Автор книги: Алексей Цветков
Жанр: Прочая образовательная литература, Наука и Образование
Возрастные ограничения: +16
сообщить о неприемлемом содержимом
Текущая страница: 2 (всего у книги 15 страниц)
Так или иначе то, что начали Эйзенштейн и компания, поддержано в мире. Во Франции 30-х Жан Ренуар, сын знаменитого художника, создает марксистское кино – «На дне», «Жизнь принадлежит нам», «Преступление господина Ланжа» и его теорию во французской коммунистической прессе вместе с Луи Арагоном. Возникает свой кинематограф вокруг компартии и радикальных профсоюзов. Всех их очень мобилизует Гражданская война в Испании, которая многими воспринимается как начало международной революции. И поддержка левых в Гражданской войне в Испании впервые проявляет такое явление, как «голливудский марксизм». Выясняется вдруг в конце 30-х, что многие голливудские сценаристы исповедуют социалистические идеи, и некоторые режиссеры тоже, и актеры. Выходят американские фильмы «Блокада» и «Испания в огне» по сценарию Хемингуэя. В 40-м году Уолт Дисней увольняет своего главного художника, создателя большинства персонажей, за то, что он оказался марксистом, создал внутри компании «Дисней» профсоюз и пытается организовать забастовку. Для Диснея, человека правых взглядов, это было травмой, он уволил половину своих сотрудников и создал антикоммунистический союз кинематографистов с целью выявления революционной угрозы в Голливуде. Одним их главных доносчиков, стукачей, информаторов о тайных марксистах становится молодой голливудский актер Рональд Рейган, будущий президент США. ФБР начинает выяснять, не проникают ли идеи левых в массовое кино, повсюду выискивается скрытая коммунистическая пропаганда. Во времена маккартизма, уже после мировой войны, настоящие антикоммунистические чистки в Голливуде происходят. Вынуждены уехать из страны даже Чарли Чаплин и Орсон Уэллс, которые никакими марксистами не были, конечно, но подозревались. Хотя «Гражданин Кейн» Уэллса вполне можно трактовать как антикапиталистический левый фильм. И в поздних фильмах эмигрировавшего Чаплина, начиная с «Мсье Верду», неким обратным образом появляется марксистская тема. Поразительно, что Чаплин пророчески предсказал свою судьбу в знаменитой сцене из «Новых времен», где Бродяга «случайно» становится во главе пролетарской демонстрации с красным флагом и тут же попадает в полицию. Жизнь буквально воплотила эту комичную сцену в судьбе режиссера ровно через десять лет.

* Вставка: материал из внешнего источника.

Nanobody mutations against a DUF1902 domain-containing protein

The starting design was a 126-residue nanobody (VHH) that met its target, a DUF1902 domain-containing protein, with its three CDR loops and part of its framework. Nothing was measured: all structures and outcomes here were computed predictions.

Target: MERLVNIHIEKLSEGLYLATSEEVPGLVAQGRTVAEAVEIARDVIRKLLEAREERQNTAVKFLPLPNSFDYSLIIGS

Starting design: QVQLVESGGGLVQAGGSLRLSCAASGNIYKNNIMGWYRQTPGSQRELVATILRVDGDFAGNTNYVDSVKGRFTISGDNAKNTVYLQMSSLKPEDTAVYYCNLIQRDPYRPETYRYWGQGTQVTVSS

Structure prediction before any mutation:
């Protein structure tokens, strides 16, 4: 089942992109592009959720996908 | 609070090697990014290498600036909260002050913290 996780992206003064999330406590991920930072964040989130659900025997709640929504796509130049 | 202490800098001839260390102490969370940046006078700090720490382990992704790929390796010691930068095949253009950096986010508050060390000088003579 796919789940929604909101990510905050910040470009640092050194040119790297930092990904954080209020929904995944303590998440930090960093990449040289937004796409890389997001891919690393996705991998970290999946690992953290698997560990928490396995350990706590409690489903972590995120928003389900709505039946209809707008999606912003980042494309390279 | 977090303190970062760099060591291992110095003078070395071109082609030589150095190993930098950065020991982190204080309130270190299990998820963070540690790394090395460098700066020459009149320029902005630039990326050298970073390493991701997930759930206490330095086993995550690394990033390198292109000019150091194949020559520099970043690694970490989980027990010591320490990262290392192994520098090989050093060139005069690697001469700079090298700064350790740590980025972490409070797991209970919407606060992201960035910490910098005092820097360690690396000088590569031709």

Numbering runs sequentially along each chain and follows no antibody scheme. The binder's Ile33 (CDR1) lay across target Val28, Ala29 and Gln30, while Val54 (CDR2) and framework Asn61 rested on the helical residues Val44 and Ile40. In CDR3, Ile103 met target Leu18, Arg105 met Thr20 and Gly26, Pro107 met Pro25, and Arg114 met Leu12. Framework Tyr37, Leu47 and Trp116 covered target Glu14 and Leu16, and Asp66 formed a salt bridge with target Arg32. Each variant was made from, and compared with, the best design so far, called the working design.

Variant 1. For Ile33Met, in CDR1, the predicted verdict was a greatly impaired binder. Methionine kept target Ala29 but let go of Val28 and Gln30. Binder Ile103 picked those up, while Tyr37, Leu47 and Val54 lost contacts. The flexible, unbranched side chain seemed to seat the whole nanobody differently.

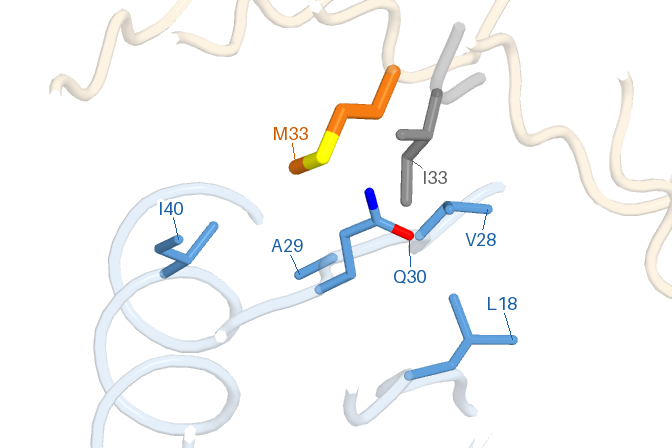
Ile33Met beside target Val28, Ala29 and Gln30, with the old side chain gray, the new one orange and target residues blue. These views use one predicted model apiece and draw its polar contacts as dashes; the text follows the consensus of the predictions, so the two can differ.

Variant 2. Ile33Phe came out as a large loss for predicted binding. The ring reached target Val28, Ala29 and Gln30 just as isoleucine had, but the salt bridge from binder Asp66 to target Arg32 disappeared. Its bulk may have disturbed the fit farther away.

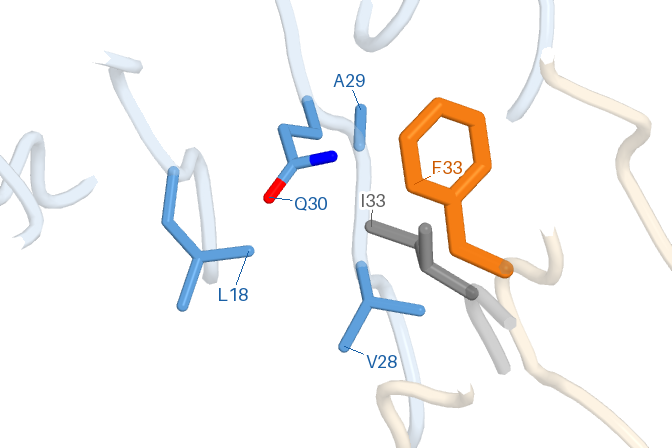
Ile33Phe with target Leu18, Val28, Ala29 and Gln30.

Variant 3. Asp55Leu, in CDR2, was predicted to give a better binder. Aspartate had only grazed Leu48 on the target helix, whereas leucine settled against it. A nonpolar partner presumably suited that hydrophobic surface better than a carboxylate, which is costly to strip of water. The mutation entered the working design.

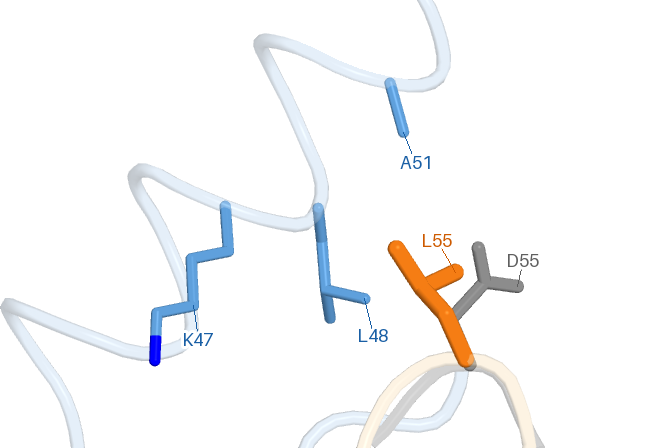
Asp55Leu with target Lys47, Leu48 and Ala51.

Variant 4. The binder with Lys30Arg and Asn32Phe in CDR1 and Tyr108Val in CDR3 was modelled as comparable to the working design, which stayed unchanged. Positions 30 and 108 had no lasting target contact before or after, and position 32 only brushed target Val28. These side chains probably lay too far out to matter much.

О левых в Голливуде есть как минимум три фильма (снова мой любимый жанр «кино про кино»). Это «Колыбель будет качаться», фильм такой известной пары голливудских левых – Тима Роббинса и Сьюзан Сарандон, он лет 15 назад вышел. Во-вторых, «Трамбо» (2015 года), о судьбе марксистского сценариста, и «Аве Цезарь» братьев Коэнов – комедия, в которой есть заговор сценаристов марксистских вместе с философом Маркузе. Фильм о том, что христианство было массовым утешением раньше, теперь таким массовым утешением стал Голливуд (строго по статье Троцкого, которую я упоминал), а для тех, кого не устраивает ни христианство, ни Голливуд, потому что они сами внутри Голливуда работают, есть марксизм как более элитарная форма самообмана.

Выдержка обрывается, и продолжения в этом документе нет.